О, эти суждения Толстого! Им внимали как откровениям и, несомненно, потому, что они были именно откровением — властным самораскрытием того, что мы называем «яркой индивидуальностью», — самораскрытием, непреложная правомерность которого утверждалась и освящалась таинственным велением природы, превратившим усадьбу Тульской губернии в Мекку для томимых духовною жаждой, в светоч, озаривший весь мир лучами животворящей силы. Полнота жизни и величие, величие и сила, — разве это не одно и то же? Вот сущность проблемы «великих людей», проблемы столь же волнующей, сколь и неясной, задавшей немало головоломных задач всем народам земли и нашедшей свое разрешение у китайцев, чей трезвый демократизм создал оскорбительное для нашего слуха изречение: «Великий человек — это общественное бедствие». Европейский склад мышления сейчас, как и прежде, склонен находить эстетическое оправдание этому исключительному явлению. И все же, когда речь заходит о руководстве человечеством, о его просвещении и совершенствовании, то возникает, мягко говоря, сомнение, можно ли, не прибегая ко лжи, стилизованной под истину, установить хоть какую‑нибудь связь между всем этим и ролью великого человека или хотя бы его личностью; приходится спрашивать себя, не есть ли великий человек некое чисто динамическое явление, какое‑то внезапное извержение энергии, чудовищно индифферентной в моральном отношении и бесконечно трогательной в своих попытках найти себе место в сфере нравственного, попытках, которые «пророк из Ясной Поляны» предпринимал с такой благородной неумелостью, часто попадая в ложное положение из‑за смехотворного ничтожества своих адептов. Благословенная жизнь! Благословенная во всем своем трагизме, во всей своей святой трагикомичности, и не духом благословенная, но силой, ибо даже нравственные мучения и страстные чаяния этой поразительной жизни отмечены тем избытком, который присущ всякому проявлению силы. Что же было всему основой? Плотский страх смерти, потрясающий по своей жизненной мощи, которая даже в лжедуховном обличье способна была излучать одну только жизнь. Не станем скрывать правды из боязни унизить великое. Даже самый конец его жизни, пресловутый уход праведника из родного дома, от своей семьи, был в такой же мере обусловлен животным побуждением — бежать от настигающей смерти, как и социально-религиозной жаждой спасения.

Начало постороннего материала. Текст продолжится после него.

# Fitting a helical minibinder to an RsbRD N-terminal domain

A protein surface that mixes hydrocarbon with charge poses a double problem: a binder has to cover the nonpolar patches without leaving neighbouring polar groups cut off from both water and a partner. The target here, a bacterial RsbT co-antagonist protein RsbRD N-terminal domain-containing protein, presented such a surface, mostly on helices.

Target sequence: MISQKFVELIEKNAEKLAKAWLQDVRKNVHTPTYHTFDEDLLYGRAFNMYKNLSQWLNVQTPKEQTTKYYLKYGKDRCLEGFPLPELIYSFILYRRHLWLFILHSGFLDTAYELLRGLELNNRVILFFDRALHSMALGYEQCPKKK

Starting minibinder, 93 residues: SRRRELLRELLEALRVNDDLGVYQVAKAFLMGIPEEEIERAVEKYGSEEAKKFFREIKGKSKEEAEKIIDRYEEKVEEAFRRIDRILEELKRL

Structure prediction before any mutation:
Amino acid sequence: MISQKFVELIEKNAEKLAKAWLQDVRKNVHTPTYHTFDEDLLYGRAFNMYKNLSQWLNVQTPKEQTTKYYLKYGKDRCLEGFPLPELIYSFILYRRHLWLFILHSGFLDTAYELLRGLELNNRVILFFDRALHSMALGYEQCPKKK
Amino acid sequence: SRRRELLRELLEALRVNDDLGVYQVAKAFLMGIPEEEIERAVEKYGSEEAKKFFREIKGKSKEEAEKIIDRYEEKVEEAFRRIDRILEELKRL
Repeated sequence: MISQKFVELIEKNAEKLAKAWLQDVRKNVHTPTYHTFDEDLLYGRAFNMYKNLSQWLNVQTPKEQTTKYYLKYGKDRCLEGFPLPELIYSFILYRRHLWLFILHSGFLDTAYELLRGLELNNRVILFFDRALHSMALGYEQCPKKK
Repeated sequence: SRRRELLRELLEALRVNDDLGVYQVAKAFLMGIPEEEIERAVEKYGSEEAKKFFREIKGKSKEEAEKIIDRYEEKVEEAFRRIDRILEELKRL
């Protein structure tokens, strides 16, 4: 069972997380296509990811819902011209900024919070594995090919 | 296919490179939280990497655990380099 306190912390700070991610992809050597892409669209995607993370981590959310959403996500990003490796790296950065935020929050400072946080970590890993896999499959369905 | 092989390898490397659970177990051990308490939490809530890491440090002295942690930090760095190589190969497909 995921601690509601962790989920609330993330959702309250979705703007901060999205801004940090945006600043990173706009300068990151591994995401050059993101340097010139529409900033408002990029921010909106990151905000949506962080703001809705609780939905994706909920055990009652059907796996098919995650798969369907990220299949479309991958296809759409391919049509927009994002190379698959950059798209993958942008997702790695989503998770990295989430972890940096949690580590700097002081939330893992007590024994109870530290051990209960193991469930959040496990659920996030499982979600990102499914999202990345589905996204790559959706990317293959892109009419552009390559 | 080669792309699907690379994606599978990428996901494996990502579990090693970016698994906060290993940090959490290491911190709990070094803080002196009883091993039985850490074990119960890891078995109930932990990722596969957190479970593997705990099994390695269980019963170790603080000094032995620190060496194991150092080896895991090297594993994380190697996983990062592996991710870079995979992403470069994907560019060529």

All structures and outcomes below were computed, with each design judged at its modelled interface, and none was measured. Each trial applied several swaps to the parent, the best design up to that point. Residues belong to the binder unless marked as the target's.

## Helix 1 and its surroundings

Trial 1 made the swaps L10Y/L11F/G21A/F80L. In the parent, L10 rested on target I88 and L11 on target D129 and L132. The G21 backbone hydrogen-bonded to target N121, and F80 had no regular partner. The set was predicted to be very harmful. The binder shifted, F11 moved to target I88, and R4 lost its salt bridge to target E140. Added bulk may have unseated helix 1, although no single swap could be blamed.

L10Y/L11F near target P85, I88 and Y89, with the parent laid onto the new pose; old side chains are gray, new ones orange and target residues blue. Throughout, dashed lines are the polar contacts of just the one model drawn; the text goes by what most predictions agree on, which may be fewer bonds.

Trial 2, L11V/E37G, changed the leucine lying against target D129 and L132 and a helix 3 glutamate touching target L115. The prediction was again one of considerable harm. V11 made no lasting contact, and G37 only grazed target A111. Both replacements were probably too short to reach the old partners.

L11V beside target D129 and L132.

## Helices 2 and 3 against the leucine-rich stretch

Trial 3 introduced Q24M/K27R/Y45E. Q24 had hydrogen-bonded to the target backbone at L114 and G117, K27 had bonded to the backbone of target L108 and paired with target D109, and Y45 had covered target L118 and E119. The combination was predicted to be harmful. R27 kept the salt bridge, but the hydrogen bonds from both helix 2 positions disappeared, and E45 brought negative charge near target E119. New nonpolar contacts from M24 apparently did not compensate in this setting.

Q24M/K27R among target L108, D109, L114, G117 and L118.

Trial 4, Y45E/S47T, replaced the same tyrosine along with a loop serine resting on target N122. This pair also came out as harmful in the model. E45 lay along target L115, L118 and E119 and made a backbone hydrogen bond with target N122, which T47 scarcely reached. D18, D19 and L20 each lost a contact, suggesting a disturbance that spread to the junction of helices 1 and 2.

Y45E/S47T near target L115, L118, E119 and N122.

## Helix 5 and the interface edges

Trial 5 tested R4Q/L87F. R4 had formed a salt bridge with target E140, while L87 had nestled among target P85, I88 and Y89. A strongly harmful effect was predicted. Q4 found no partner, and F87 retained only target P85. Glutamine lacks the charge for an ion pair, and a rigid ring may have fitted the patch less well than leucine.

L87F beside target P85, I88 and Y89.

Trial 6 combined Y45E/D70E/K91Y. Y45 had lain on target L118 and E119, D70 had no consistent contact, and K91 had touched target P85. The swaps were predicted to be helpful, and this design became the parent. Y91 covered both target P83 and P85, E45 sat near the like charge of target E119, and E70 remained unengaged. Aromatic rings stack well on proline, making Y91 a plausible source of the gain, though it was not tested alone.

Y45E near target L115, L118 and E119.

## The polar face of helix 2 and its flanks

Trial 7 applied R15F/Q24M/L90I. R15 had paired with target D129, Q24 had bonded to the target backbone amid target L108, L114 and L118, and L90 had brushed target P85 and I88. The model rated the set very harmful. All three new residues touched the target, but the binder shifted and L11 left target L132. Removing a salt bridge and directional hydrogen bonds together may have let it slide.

И все же почему не идут у меня из памяти прекрасные, полные возвышенного чувства стихи Гёте о человеке?
В вечном к истине стремленье Он прекрасен и велик.
Какую самоотверженность, какой высокий пример являет собою сила, одаренная от природы величайшим богатством пластики, отвергнувшая это богатство как ненужное и ради «вечного стремления к истине», ради потребности открыть ее людям отдавшая всю буйную щедрость жизни на служение идее, на служение запросам человеческого духа! Пусть на этом пути творчество Толстого терпело сотни неудач, пусть блуждания мысли приводили его к юродству, к отрицанию культуры, к прямой нелепости — тем больше «великого и прекрасного» было в его страстных исканиях. К ним побуждало писателя обостренное чувство действительности. Толстой угадывал, что наступает эпоха, когда искусство одного только воспевания жизни кажется уже недостаточно правдивым и когда ведущей, определяющей, просветляющей силой становится дух, связавший себя общественными интересами, отдающий себя на служение обществу и призванный руководить творческим гением подобно тому, как нравственность и разум призваны направлять бездумно — прекрасное. Никогда ни единым помыслом не унизил он того великого, что было вложено в него природой, никогда не употреблял своих прав гения и «великого человека» на то, чтобы пробуждать в людях темное, первобытное, атавистическое, злое, но всегда с величайшею скромностью служил тому, что в его понимании было разумом и Богом. Вот это я и назвал великим примером. Мы, современные писатели, принадлежим к поколению Европы, которое выглядит ничтожным, в лучшем случае заурядным, если сравнить его с поколением Толстого. Ничто не сможет послужить для нас оправданием, и меньше всего страх перед клеветою, оскорблениями и ненавистью глупцов, если мы не услышим веления времени, если не выполним своего нравственного долга, который состоит в том, чтобы, храня верность своему народу и служа ему, быть до конца честными в нашем стремлении к истине.